EXERCISE REQUIREMENTS ::
All lines of the listing that contain "absent" should be shown in full.

===== DATASET =====

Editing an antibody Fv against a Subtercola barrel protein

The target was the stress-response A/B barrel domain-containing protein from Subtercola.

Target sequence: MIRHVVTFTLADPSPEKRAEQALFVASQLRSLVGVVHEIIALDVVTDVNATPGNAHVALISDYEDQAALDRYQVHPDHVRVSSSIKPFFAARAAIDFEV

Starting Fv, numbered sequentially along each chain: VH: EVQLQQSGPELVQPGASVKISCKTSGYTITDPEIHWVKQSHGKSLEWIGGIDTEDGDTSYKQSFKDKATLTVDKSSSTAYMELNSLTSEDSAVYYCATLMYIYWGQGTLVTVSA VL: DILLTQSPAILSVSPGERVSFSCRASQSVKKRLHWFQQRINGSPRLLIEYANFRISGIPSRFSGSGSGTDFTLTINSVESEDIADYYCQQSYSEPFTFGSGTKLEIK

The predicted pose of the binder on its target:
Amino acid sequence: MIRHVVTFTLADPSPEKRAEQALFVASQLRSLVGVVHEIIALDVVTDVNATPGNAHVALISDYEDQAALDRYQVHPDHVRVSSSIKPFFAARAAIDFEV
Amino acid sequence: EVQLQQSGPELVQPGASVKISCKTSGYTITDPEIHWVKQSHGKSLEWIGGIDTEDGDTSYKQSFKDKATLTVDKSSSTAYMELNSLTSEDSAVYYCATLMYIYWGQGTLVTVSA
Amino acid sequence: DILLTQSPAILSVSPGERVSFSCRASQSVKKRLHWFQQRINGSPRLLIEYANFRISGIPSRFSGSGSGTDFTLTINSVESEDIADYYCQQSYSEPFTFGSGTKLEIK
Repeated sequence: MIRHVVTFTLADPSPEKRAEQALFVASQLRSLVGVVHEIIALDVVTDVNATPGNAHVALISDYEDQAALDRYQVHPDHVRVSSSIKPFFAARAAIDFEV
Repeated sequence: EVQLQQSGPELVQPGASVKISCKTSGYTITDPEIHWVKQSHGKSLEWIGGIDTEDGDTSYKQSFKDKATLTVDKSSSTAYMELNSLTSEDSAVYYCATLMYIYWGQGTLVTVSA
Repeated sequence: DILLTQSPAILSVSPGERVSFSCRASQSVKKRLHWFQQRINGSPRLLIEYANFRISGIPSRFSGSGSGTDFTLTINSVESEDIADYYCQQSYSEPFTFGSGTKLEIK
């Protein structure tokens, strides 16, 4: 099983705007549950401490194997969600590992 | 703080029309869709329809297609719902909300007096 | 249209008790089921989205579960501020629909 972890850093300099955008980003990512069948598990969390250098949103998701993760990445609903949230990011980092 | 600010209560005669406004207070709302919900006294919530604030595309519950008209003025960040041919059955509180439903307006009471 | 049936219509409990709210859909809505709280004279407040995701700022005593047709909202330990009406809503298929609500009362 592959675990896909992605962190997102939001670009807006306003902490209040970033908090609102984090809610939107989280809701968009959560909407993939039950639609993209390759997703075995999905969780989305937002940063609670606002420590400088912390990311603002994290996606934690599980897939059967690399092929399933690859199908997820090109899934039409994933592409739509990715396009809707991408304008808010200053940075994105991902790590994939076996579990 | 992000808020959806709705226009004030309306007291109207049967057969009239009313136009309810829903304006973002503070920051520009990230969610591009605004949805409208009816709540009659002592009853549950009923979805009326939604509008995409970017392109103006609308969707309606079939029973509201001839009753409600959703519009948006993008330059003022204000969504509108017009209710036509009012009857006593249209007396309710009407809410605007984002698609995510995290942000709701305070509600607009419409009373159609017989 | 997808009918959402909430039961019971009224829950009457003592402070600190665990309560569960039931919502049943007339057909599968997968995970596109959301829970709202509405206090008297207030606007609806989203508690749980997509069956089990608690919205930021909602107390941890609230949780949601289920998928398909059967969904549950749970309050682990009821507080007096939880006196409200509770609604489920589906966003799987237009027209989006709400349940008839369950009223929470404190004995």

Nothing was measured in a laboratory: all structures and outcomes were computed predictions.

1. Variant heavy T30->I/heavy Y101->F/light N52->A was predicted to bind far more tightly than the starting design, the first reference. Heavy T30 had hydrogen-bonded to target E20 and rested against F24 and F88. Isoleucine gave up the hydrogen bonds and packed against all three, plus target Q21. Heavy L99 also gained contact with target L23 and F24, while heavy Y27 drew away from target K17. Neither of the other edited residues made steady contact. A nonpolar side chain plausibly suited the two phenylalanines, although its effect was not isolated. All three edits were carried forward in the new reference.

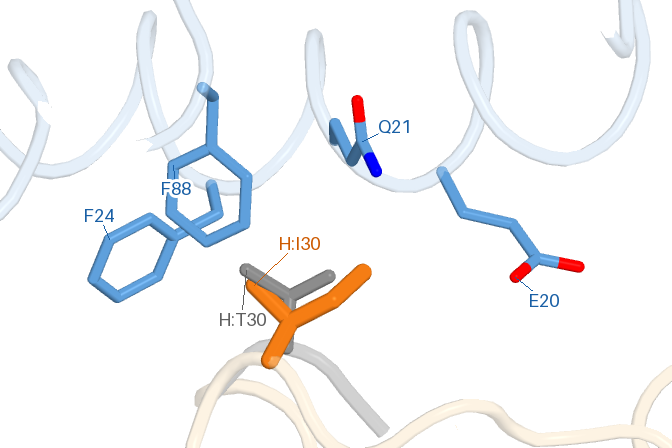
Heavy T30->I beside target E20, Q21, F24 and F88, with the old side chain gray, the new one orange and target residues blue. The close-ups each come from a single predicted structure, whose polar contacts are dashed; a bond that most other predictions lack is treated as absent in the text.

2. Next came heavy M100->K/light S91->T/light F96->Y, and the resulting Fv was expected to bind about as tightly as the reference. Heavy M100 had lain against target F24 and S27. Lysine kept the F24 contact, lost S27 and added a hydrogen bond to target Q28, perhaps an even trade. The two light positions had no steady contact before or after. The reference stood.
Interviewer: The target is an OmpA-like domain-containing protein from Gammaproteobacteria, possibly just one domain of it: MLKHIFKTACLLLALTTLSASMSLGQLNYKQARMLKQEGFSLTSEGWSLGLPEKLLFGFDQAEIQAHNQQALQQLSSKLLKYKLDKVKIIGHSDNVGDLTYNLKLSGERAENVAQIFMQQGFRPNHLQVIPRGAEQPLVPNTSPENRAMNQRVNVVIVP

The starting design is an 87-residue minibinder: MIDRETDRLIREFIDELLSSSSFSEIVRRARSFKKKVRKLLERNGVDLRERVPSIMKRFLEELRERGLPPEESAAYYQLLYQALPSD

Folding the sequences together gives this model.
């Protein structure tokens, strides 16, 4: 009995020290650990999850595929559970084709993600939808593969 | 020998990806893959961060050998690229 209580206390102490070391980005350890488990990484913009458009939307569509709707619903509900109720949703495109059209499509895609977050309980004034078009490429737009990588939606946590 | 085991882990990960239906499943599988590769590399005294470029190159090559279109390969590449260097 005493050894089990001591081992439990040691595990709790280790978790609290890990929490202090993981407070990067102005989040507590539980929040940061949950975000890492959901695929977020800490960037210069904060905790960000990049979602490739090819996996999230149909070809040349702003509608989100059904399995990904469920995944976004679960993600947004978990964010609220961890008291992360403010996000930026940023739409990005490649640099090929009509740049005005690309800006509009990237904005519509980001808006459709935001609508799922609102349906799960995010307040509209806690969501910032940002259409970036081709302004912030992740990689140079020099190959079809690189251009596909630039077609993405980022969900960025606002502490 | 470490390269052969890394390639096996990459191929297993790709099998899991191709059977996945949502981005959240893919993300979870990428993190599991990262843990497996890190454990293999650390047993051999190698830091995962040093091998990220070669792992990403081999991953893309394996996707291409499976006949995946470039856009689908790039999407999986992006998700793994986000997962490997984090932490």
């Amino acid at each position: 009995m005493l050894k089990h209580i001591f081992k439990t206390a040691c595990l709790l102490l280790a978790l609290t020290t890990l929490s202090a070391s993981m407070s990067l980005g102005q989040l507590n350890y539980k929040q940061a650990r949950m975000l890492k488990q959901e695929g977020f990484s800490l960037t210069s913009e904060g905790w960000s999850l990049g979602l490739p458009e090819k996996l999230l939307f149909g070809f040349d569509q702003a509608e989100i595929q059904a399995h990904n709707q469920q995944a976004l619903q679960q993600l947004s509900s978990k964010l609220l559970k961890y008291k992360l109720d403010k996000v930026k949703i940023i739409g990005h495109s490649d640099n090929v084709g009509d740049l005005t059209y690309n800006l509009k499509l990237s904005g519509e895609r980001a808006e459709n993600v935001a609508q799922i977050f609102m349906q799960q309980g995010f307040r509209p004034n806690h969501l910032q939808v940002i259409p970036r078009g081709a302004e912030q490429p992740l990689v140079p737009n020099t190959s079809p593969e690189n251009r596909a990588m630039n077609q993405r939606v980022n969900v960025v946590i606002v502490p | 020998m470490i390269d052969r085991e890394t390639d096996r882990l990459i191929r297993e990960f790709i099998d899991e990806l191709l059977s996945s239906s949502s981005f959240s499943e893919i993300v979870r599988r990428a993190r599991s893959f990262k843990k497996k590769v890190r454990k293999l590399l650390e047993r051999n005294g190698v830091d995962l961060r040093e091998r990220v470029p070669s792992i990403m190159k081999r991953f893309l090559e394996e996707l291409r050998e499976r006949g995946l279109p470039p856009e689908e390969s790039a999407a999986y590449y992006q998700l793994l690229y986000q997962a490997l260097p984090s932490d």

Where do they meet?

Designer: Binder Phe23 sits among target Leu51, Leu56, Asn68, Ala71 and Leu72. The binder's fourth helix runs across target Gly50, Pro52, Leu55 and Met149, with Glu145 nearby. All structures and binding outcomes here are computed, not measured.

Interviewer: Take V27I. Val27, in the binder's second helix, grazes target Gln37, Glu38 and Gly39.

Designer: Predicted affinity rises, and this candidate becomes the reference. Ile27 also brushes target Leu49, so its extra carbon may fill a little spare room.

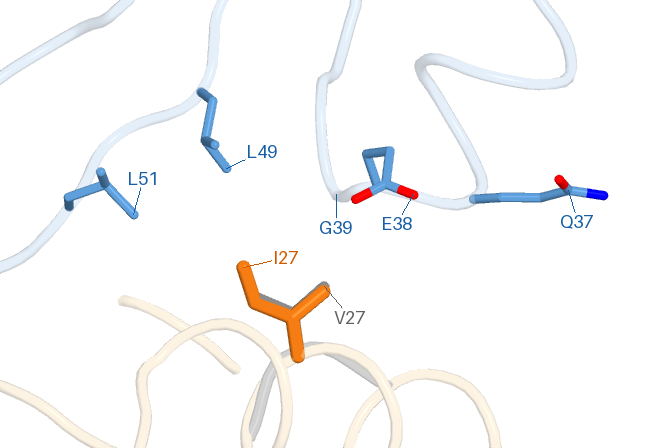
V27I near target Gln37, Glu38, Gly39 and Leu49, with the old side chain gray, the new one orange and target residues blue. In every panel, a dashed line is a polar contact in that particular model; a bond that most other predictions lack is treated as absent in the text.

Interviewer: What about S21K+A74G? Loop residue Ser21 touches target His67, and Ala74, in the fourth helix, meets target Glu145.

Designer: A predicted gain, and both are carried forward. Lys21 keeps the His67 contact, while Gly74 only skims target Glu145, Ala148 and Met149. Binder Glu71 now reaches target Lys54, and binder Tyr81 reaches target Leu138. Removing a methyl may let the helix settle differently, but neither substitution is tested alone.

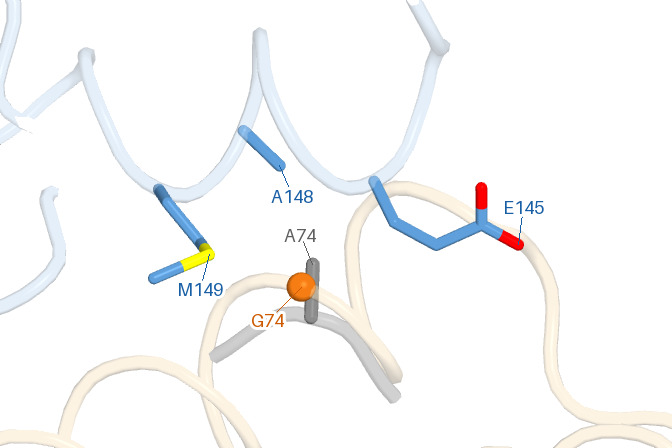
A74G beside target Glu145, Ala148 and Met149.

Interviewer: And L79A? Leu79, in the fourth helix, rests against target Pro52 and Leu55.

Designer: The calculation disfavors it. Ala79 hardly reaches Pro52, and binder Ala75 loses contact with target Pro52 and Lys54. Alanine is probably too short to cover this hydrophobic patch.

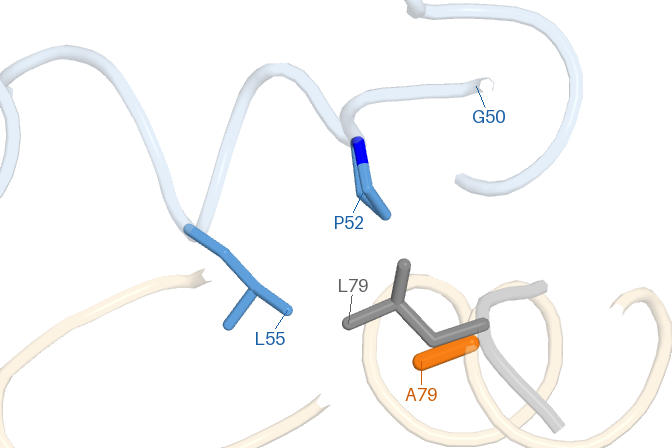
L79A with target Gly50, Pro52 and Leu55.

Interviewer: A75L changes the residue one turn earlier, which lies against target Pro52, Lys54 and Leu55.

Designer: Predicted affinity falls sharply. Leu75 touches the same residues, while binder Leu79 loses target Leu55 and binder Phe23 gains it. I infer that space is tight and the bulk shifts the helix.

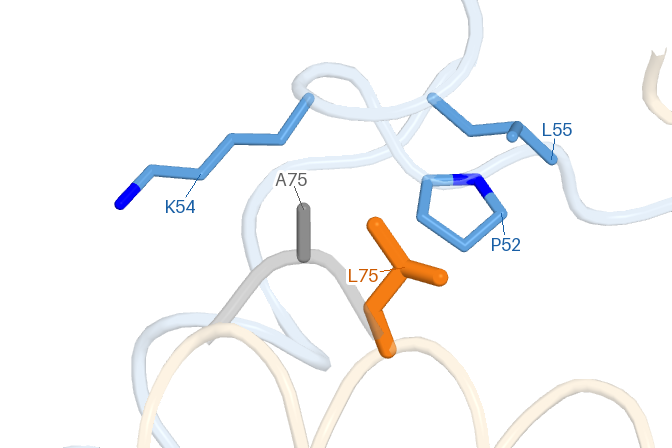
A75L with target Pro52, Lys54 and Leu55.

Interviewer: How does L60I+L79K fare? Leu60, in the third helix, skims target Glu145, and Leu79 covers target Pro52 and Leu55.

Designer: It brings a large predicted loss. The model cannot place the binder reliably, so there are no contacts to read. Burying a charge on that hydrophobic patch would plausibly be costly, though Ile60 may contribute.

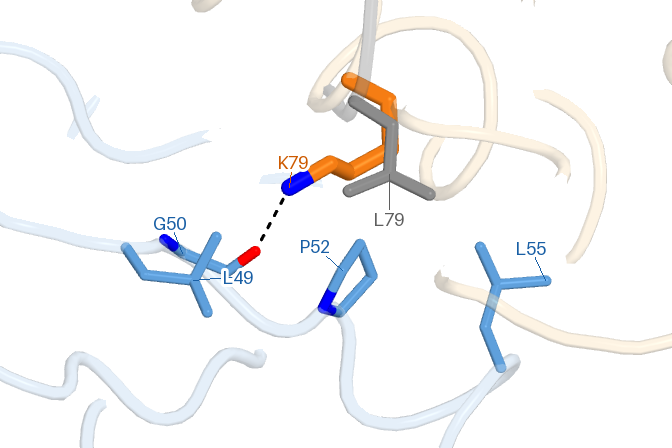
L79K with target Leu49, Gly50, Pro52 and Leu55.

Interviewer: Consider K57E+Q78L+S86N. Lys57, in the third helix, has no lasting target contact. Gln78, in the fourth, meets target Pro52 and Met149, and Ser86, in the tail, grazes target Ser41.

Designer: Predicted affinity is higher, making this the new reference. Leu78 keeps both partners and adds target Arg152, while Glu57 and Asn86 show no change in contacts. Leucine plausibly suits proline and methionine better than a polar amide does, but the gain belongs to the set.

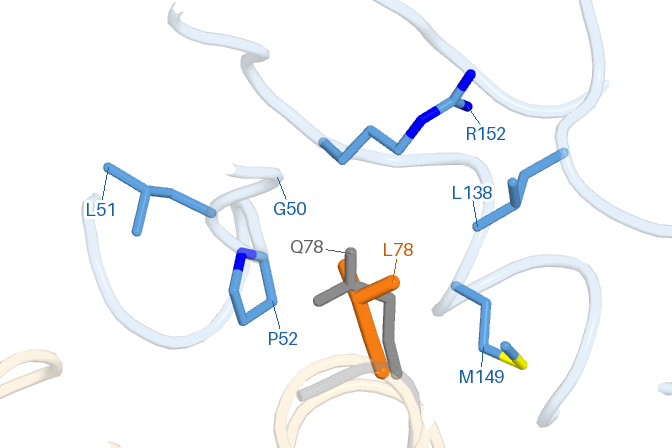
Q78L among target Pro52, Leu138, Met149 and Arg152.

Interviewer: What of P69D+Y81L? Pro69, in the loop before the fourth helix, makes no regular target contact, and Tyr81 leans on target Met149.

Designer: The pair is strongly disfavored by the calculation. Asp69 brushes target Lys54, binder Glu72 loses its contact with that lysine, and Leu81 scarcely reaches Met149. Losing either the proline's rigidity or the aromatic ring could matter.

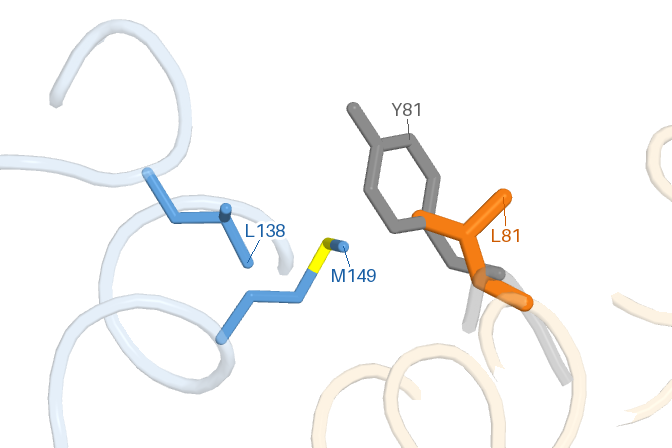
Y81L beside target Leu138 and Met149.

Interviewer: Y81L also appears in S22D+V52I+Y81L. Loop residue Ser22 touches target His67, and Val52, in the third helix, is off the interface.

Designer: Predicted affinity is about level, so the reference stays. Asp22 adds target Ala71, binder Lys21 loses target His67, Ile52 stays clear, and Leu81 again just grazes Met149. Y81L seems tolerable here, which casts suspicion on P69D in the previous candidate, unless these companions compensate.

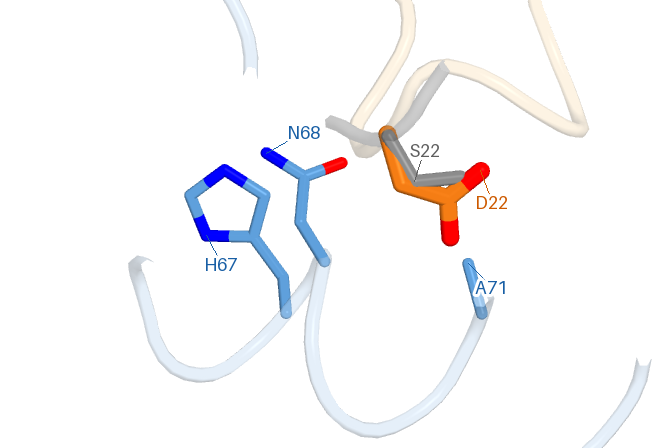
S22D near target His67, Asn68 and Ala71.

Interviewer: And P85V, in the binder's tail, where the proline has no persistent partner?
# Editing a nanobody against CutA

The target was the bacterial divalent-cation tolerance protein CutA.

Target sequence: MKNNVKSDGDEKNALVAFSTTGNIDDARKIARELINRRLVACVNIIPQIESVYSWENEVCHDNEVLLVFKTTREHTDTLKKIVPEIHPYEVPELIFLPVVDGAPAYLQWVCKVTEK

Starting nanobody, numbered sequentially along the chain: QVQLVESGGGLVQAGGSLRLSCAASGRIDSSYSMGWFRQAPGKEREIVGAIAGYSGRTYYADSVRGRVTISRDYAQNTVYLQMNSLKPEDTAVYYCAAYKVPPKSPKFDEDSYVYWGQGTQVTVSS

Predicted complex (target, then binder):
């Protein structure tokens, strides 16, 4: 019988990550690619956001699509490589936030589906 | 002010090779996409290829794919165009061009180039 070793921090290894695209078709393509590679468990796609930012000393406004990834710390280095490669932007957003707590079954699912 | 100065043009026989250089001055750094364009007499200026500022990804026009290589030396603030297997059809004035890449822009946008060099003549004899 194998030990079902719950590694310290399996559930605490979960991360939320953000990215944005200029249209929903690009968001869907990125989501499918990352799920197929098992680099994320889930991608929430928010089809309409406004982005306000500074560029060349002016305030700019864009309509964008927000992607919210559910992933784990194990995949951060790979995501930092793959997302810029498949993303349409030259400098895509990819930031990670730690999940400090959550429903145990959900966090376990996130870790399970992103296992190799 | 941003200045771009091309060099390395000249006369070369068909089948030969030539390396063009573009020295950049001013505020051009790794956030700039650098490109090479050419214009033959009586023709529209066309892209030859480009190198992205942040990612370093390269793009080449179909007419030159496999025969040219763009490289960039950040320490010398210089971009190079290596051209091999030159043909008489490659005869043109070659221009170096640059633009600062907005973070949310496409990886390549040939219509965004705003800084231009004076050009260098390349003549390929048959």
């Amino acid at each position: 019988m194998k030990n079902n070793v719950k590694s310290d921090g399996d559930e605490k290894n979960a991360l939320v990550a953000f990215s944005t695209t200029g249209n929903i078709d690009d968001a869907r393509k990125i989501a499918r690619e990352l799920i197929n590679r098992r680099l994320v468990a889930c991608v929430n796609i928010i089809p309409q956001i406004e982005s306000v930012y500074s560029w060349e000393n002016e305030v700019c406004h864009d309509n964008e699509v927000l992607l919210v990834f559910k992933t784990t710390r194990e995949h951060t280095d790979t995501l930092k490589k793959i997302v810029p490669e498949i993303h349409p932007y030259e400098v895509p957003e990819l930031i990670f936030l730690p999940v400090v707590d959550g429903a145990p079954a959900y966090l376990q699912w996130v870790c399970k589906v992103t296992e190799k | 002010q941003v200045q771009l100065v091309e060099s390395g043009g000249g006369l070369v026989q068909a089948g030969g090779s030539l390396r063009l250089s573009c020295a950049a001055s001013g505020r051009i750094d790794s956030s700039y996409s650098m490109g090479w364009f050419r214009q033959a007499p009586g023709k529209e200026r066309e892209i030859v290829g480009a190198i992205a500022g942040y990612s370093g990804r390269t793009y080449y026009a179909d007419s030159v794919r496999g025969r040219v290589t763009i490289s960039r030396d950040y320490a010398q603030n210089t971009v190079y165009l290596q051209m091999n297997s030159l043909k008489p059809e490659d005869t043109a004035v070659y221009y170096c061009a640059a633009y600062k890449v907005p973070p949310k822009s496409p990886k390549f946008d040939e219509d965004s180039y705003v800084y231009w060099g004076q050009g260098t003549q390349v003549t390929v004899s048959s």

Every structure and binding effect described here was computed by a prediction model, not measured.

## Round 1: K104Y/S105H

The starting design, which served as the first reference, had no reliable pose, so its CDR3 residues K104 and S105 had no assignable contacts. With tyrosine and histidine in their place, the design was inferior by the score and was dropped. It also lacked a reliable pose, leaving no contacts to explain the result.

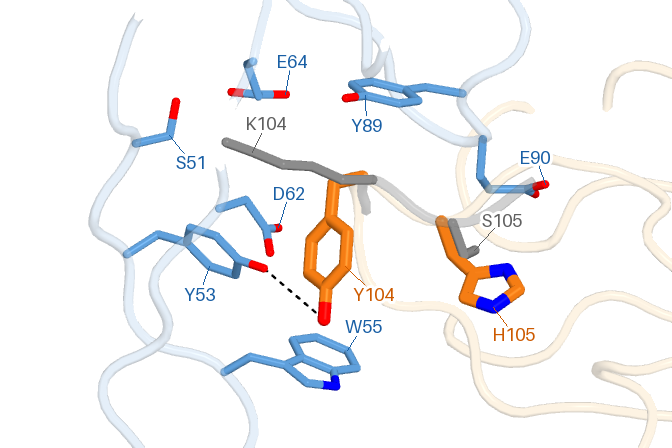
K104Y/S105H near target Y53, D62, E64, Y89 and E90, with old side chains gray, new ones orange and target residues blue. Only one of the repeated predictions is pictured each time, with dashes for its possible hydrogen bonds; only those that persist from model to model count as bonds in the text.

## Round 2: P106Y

=====

SOLUTION TO THIS PROBLEM ::
Heavy T30->I beside target E20, Q21, F24 and F88, with the old side chain gray, the new one orange and target residues blue. The close-ups each come from a single predicted structure, whose polar contacts are dashed; a bond that most other predictions lack is treated as absent in the text.
V27I near target Gln37, Glu38, Gly39 and Leu49, with the old side chain gray, the new one orange and target residues blue. In every panel, a dashed line is a polar contact in that particular model; a bond that most other predictions lack is treated as absent in the text.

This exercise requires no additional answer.